Records from a collection
*** Begin section ***
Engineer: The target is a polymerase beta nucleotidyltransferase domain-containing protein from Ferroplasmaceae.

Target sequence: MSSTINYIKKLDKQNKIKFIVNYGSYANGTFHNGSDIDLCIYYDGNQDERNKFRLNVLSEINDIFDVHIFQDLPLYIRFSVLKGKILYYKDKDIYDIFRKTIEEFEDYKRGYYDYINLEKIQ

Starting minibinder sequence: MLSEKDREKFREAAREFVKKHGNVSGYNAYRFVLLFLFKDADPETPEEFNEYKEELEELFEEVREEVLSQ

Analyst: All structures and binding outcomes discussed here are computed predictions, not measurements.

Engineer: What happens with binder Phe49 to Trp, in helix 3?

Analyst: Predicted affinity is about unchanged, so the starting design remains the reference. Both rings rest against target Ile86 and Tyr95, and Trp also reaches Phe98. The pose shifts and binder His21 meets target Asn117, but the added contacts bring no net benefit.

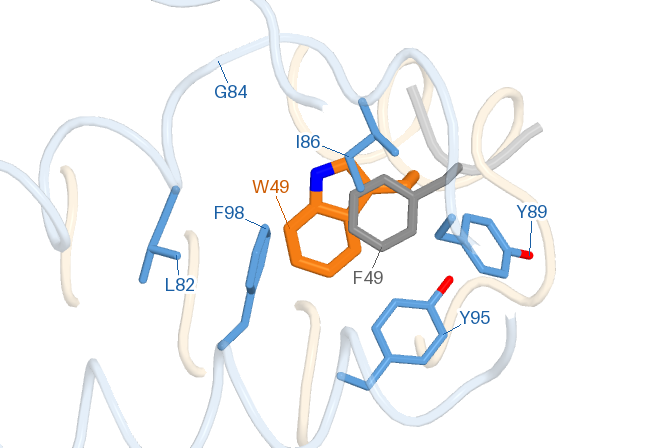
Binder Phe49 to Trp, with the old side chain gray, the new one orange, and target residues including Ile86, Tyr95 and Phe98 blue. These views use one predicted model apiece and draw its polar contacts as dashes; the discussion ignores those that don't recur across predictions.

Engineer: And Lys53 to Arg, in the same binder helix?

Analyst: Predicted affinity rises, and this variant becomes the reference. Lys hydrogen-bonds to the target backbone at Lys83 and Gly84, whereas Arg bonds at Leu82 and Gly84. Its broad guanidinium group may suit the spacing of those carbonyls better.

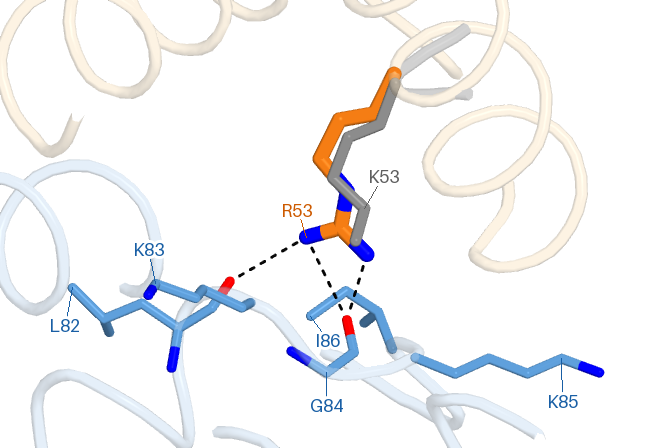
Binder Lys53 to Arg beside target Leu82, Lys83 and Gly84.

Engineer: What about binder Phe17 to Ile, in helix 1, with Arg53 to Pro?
*** End section ***
*** Begin section ***
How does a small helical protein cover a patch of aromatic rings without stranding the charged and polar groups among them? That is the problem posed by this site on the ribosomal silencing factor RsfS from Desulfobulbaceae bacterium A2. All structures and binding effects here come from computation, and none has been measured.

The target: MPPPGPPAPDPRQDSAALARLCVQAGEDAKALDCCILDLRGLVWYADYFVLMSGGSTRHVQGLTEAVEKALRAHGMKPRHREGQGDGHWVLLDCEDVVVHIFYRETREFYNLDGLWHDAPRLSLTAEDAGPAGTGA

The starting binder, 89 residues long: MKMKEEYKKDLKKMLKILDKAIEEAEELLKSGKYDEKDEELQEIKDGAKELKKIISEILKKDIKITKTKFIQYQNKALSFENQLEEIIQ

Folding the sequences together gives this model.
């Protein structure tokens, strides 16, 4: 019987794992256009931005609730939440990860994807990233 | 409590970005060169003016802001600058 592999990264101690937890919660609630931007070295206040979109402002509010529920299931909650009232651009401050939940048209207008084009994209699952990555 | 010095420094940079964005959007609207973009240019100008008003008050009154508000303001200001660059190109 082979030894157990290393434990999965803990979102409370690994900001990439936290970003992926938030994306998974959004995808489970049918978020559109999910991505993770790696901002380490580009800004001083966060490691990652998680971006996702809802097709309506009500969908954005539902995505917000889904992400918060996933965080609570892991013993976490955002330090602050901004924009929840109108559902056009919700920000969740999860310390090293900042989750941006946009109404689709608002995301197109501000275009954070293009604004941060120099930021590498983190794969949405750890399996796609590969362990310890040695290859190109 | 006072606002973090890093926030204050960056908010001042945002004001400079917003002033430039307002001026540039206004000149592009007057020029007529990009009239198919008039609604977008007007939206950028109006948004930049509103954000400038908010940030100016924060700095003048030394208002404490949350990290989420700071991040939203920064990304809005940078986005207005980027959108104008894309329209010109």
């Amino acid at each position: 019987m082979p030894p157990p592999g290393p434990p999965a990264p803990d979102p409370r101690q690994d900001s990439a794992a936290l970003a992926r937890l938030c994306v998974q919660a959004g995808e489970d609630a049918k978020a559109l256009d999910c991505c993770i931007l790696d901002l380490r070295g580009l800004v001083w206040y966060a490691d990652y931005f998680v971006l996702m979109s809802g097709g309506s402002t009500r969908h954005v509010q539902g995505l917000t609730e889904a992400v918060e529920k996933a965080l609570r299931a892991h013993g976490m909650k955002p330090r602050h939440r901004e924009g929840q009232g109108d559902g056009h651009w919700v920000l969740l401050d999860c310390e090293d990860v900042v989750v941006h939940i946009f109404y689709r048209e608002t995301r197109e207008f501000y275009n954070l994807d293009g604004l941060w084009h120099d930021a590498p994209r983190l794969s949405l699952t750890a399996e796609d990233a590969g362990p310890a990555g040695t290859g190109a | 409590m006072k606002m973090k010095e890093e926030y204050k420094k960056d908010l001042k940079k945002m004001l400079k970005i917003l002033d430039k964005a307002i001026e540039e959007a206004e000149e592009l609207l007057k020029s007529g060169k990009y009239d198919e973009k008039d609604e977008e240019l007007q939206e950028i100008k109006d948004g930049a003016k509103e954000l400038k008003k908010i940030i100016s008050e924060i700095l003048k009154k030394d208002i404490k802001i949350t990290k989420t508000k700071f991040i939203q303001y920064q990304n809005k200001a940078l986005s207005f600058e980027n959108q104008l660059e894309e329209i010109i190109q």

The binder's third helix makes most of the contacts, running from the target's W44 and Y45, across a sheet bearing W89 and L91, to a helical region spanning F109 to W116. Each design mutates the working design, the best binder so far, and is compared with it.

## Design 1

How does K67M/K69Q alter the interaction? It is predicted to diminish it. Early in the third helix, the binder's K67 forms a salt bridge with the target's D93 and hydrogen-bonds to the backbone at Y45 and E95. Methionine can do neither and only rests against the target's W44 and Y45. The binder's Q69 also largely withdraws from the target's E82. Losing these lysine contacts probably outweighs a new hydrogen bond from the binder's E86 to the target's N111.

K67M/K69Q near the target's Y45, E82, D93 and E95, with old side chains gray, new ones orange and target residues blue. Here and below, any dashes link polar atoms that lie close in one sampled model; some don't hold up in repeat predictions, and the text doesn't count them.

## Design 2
*** End section ***
YOUR ASSIGNMENT ▸ Scan the lines above for "Binder Lys53 to" and for "Engineer: What about". Repeat exactly the line holding each of them and every line in between.

ANSWER BELOW ▸
Binder Lys53 to Arg beside target Leu82, Lys83 and Gly84.

Engineer: What about binder Phe17 to Ile, in helix 1, with Arg53 to Pro?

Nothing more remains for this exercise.